■ WORK ORDER ■
Working through the entries below, find how many lines include the string "extra"; give only that number.

┌────────

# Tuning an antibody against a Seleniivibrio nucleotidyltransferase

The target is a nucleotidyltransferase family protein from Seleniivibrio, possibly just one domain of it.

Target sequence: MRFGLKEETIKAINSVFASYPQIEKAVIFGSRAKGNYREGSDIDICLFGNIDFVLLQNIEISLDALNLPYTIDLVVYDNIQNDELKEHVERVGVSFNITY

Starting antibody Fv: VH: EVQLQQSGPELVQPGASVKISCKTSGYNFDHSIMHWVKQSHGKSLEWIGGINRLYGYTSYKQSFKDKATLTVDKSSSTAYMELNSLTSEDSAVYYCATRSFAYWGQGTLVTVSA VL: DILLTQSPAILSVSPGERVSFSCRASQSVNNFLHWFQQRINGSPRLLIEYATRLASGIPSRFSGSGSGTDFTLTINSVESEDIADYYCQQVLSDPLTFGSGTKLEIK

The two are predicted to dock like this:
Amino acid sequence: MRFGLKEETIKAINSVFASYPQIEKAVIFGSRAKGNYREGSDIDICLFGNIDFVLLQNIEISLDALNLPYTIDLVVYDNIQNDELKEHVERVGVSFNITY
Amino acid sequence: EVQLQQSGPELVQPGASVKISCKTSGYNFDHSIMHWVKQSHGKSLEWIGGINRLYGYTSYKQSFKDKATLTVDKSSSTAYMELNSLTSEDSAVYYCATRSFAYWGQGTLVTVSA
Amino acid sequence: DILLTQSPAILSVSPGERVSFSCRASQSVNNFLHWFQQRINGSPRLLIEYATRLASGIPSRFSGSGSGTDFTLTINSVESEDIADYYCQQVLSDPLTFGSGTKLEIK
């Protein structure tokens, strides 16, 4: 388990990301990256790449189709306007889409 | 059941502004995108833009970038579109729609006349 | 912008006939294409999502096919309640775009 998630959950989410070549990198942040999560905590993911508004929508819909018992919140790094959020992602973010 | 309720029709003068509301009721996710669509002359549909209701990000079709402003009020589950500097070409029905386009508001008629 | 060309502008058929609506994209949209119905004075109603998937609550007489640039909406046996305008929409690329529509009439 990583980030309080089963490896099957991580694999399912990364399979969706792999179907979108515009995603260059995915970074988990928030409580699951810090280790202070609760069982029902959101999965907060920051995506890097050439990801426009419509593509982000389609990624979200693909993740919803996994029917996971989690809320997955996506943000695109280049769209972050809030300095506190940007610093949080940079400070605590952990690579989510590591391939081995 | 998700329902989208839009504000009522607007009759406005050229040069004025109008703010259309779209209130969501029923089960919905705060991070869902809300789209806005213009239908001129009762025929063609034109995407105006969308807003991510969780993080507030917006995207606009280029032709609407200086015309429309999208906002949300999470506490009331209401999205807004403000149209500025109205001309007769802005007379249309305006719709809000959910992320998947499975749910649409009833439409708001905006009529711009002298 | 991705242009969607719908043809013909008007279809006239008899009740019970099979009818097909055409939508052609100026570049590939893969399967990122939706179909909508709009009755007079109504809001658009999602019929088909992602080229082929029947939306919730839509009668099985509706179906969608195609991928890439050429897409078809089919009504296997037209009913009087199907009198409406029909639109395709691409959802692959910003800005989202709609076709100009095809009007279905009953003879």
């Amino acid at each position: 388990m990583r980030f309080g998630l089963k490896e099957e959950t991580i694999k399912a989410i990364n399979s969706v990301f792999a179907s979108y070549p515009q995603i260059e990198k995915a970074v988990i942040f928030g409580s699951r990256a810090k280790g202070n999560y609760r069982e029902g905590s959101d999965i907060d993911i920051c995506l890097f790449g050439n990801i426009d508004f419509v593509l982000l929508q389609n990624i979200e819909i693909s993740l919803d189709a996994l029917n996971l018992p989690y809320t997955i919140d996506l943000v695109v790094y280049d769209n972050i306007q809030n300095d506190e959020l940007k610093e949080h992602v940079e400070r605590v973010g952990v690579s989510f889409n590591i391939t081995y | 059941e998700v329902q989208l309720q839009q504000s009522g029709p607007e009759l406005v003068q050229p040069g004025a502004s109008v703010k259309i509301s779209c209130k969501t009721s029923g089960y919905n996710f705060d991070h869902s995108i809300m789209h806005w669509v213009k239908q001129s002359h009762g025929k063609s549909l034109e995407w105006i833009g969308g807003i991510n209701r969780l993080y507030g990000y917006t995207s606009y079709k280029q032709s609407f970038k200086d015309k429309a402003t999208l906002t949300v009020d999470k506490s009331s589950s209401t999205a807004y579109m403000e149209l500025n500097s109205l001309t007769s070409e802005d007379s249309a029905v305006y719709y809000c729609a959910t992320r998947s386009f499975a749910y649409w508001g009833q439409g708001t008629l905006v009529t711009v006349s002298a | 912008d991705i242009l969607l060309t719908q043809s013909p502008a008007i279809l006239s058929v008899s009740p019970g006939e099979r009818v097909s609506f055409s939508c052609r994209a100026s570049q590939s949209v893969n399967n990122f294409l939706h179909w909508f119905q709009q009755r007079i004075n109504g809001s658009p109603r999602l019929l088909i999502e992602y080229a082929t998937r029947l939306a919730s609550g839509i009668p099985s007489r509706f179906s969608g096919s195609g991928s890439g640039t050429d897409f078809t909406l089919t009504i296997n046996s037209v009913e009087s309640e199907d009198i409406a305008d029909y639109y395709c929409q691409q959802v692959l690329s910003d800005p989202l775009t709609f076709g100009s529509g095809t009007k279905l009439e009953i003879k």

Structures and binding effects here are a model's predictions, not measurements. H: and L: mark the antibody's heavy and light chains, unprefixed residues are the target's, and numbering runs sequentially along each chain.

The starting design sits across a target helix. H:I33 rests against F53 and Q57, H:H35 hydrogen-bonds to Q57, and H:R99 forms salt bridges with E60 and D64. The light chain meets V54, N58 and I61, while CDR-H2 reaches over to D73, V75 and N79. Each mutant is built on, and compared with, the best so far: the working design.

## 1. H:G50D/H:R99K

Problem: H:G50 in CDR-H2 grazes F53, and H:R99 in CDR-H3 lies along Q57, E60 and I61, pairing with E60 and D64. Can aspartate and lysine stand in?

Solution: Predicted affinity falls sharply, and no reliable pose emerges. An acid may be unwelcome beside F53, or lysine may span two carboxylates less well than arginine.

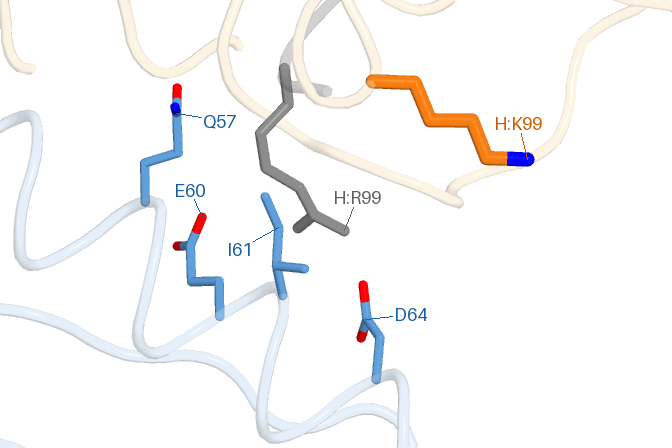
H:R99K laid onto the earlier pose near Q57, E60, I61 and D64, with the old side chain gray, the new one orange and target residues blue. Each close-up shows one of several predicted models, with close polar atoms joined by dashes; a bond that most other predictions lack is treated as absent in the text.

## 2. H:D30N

└────────
┌────────

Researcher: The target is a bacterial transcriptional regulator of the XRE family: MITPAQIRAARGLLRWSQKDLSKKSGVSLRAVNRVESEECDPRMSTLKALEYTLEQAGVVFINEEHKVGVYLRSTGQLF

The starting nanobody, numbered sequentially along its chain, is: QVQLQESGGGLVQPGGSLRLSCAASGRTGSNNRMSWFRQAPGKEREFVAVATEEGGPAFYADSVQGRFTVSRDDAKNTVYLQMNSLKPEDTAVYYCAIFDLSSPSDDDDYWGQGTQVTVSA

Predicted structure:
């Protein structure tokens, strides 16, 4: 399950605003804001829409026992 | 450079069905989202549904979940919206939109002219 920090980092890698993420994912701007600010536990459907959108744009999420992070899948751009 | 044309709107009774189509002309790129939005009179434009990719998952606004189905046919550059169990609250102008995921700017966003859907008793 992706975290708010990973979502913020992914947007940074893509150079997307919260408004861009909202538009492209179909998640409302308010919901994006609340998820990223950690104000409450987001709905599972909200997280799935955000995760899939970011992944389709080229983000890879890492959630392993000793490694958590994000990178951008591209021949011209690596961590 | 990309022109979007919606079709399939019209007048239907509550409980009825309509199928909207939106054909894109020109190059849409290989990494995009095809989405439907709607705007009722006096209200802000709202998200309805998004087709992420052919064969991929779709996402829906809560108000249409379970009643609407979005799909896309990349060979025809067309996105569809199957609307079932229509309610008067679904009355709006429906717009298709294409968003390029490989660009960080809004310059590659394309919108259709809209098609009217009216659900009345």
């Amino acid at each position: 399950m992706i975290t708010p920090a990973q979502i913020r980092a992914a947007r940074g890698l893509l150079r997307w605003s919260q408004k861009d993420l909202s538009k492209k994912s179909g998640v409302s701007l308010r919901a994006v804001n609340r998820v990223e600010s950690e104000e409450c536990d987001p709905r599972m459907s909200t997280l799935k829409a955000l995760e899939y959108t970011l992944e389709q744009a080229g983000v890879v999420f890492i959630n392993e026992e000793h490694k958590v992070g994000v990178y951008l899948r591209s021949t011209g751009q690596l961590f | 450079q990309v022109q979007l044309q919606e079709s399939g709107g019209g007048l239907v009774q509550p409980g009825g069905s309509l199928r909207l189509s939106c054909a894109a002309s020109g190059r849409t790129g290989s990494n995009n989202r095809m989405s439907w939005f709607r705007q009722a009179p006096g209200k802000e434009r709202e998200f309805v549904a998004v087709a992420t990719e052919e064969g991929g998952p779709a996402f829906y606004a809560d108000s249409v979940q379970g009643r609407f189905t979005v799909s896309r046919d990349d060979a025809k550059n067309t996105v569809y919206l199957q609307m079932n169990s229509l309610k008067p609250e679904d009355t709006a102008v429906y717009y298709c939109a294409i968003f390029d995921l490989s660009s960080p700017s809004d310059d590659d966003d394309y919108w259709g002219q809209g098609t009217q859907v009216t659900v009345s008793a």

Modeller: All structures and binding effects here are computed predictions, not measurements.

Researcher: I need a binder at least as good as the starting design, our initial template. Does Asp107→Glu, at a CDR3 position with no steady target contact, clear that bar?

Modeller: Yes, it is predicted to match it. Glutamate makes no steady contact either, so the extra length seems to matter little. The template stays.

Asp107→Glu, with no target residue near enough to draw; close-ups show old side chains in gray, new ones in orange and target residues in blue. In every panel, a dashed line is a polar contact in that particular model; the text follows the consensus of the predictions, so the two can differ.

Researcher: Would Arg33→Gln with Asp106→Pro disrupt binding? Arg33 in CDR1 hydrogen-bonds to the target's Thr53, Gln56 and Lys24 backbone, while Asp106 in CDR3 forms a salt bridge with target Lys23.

└────────
┌────────

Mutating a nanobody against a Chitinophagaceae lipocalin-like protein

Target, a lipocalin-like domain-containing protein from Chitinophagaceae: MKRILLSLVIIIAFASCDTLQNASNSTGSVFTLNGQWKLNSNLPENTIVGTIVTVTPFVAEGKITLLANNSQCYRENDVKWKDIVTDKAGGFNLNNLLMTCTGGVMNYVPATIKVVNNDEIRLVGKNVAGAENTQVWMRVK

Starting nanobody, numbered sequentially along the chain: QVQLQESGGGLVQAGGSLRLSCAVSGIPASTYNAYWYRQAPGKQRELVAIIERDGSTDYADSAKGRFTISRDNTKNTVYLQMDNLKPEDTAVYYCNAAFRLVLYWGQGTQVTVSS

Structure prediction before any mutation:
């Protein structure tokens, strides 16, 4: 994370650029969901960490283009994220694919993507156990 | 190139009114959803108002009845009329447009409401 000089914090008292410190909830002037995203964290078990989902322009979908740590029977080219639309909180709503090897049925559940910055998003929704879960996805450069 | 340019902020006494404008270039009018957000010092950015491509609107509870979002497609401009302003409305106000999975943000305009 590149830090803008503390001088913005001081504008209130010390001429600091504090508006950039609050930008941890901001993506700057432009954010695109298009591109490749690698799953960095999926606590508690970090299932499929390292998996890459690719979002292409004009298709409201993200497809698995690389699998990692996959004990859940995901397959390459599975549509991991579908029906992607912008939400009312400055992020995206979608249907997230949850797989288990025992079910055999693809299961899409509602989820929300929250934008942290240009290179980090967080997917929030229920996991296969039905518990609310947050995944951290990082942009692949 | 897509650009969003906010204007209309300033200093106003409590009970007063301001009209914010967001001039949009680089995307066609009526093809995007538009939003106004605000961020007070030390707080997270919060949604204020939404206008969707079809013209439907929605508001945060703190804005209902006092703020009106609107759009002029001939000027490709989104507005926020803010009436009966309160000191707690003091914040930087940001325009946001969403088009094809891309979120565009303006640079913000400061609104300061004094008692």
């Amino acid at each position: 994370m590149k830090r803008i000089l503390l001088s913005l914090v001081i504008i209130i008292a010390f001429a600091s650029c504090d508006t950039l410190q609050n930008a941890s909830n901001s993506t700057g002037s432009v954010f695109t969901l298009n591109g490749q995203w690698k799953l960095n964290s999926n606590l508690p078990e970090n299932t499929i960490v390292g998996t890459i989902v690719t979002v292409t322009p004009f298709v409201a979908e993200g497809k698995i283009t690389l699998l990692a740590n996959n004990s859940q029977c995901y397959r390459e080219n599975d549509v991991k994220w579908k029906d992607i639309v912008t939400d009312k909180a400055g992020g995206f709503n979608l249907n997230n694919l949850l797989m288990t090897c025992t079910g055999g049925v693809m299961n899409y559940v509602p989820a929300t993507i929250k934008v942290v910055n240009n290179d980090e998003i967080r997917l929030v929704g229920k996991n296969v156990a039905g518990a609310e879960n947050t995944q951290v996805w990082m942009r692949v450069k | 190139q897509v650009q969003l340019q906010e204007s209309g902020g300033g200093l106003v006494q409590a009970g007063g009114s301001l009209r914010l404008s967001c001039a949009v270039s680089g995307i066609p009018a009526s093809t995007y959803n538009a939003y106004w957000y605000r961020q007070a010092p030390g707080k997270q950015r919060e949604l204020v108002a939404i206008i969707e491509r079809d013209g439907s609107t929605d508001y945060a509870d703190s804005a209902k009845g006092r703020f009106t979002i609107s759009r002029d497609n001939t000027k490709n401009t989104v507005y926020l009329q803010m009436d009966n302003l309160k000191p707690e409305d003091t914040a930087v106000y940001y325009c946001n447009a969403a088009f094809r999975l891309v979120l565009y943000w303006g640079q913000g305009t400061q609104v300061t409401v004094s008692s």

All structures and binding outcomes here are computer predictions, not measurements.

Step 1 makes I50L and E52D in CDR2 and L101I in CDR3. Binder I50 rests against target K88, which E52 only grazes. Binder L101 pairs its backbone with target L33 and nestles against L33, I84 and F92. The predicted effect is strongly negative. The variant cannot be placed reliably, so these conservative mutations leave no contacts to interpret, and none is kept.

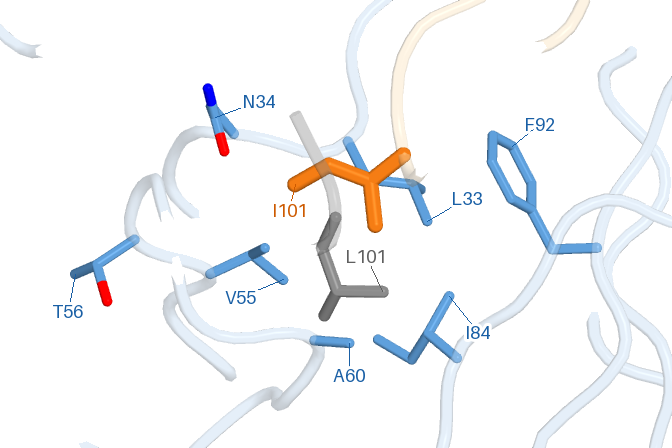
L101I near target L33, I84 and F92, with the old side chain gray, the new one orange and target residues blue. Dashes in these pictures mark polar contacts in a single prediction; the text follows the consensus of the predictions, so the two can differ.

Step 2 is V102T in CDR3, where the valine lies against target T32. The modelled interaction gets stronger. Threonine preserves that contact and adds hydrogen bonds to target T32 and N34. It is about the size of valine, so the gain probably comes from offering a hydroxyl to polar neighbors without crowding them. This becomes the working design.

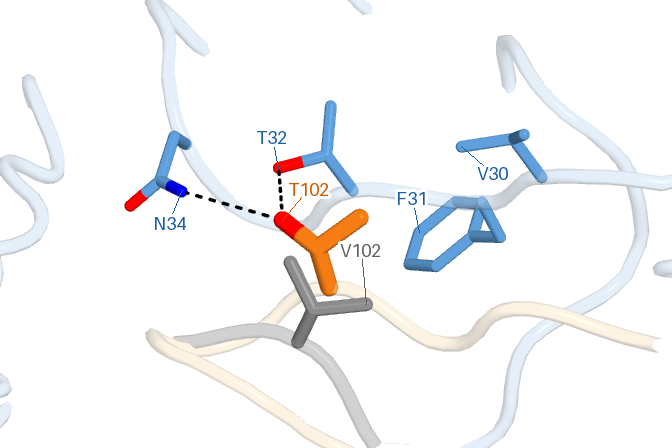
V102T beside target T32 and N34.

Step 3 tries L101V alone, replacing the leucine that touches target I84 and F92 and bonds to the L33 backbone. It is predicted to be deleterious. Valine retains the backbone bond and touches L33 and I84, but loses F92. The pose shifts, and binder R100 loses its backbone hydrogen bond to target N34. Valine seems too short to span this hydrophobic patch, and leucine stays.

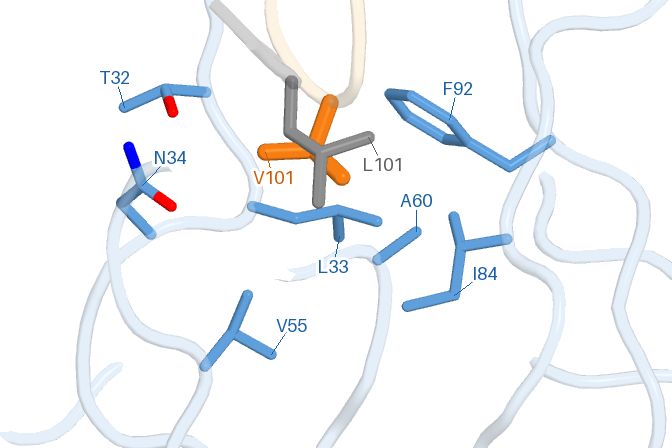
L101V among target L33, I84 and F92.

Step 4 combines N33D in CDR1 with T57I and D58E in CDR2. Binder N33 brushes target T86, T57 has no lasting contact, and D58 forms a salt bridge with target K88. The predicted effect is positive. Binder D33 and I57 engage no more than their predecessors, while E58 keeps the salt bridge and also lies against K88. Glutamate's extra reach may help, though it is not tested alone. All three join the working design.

└────────

■ RESPONSE TO THE EXERCISE ■
2